谁料一年未满,风云陡转。殷潜不但没有倒台,反倒借倭患之机,摇身一变,成了抗倭中流砥柱。天知道,那些倭贼脑子有坑,竟然放弃浙江这块入口肥肉,改去滋扰黄河沿海。
沈恪在天子面前失了声势,气得咬牙切齿。他一向自诩铁骨铮铮,竟连迎面反驳拒绝殷潜的勇气也无。
沈恪低垂着眼,只觉齿间尽是苦涩。
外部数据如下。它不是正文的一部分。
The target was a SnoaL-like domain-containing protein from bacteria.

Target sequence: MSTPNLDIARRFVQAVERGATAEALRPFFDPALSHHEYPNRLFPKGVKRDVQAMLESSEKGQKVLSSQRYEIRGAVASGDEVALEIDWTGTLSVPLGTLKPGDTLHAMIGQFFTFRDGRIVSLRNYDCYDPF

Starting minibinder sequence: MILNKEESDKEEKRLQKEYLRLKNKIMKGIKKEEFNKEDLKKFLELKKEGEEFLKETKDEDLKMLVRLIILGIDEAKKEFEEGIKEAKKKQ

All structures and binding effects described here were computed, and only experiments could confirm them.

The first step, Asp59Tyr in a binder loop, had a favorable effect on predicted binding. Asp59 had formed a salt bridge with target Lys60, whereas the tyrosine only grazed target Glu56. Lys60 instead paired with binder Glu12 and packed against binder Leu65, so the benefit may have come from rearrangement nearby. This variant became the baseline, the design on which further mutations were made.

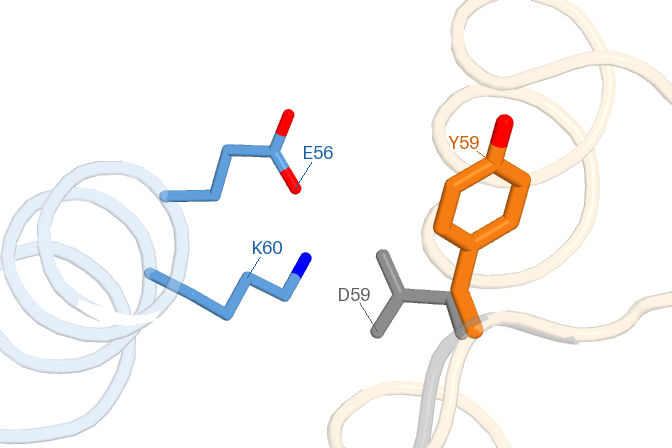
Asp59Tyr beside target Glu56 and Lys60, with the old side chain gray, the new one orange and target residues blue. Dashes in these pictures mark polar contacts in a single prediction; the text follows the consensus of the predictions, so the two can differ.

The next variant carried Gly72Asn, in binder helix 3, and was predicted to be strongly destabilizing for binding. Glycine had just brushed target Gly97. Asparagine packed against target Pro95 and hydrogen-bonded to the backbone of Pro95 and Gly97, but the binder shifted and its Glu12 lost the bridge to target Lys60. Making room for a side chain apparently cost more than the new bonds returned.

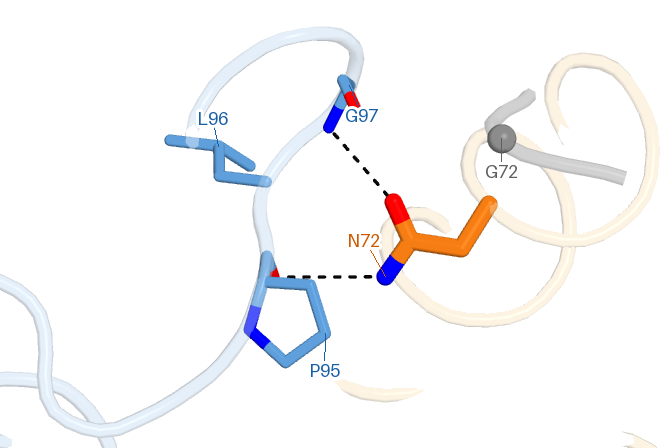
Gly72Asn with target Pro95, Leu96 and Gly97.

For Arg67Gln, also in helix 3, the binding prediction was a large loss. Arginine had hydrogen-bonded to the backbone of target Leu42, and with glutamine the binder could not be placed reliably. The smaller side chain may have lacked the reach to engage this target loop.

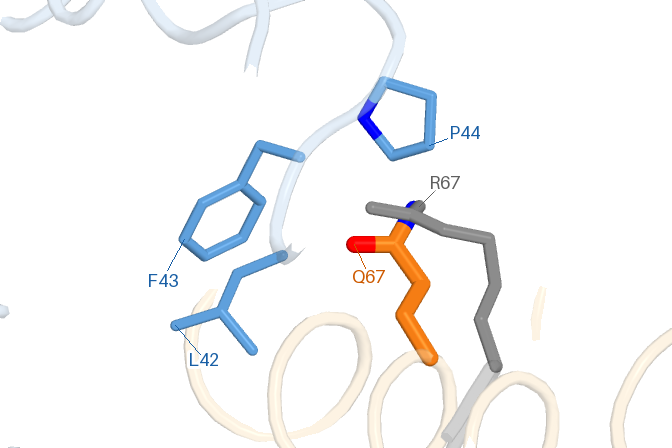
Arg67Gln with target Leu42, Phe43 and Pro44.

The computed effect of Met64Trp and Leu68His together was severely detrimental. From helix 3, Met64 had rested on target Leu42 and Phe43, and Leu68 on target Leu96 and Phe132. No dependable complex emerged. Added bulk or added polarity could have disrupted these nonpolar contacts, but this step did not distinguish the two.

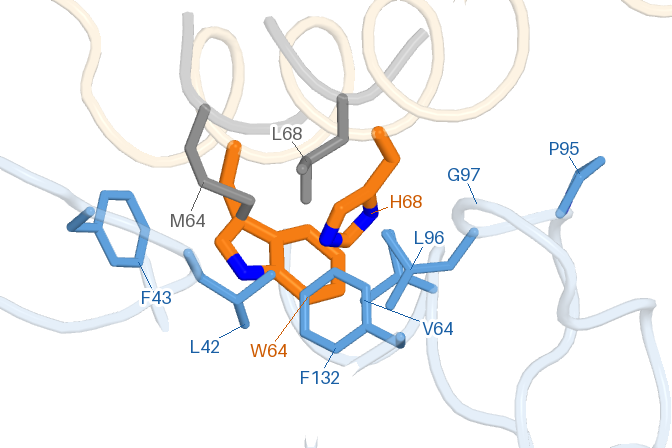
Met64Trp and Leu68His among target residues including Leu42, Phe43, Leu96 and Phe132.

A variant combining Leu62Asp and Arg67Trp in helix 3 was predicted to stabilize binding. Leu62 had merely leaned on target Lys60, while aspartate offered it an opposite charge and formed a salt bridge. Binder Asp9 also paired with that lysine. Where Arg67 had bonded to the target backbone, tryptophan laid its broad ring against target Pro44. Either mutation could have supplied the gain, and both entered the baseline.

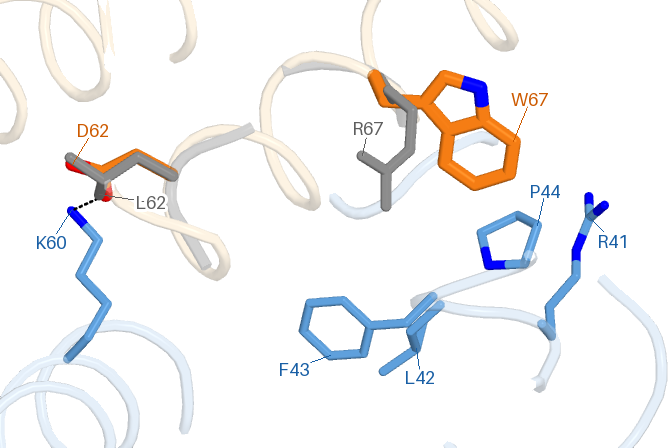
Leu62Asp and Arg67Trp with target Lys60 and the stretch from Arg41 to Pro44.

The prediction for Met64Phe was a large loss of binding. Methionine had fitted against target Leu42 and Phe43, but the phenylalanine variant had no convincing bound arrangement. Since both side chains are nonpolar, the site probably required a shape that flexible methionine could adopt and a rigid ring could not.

风水轮流转,朝堂之上,果真容不得一丝轻敌与侥幸。
皇帝沉吟片刻,“殷卿言之有理。浙地熟海战,历来有功。此事可暂允,由你二人共议调配。”
“遵旨。”殷潜与沈恪齐声回道。
沈恪双拳暗握。
这一刻起,若仍执拗独行,就是不识时务,自断后路。
两人目光交汇,各怀鬼胎,然沈恪终究是败了下风。
朝堂风波初定,群臣心思各异,唯独殷潜冷笑:江山局变,棋盘已动,贵妃的局,才刚刚开始。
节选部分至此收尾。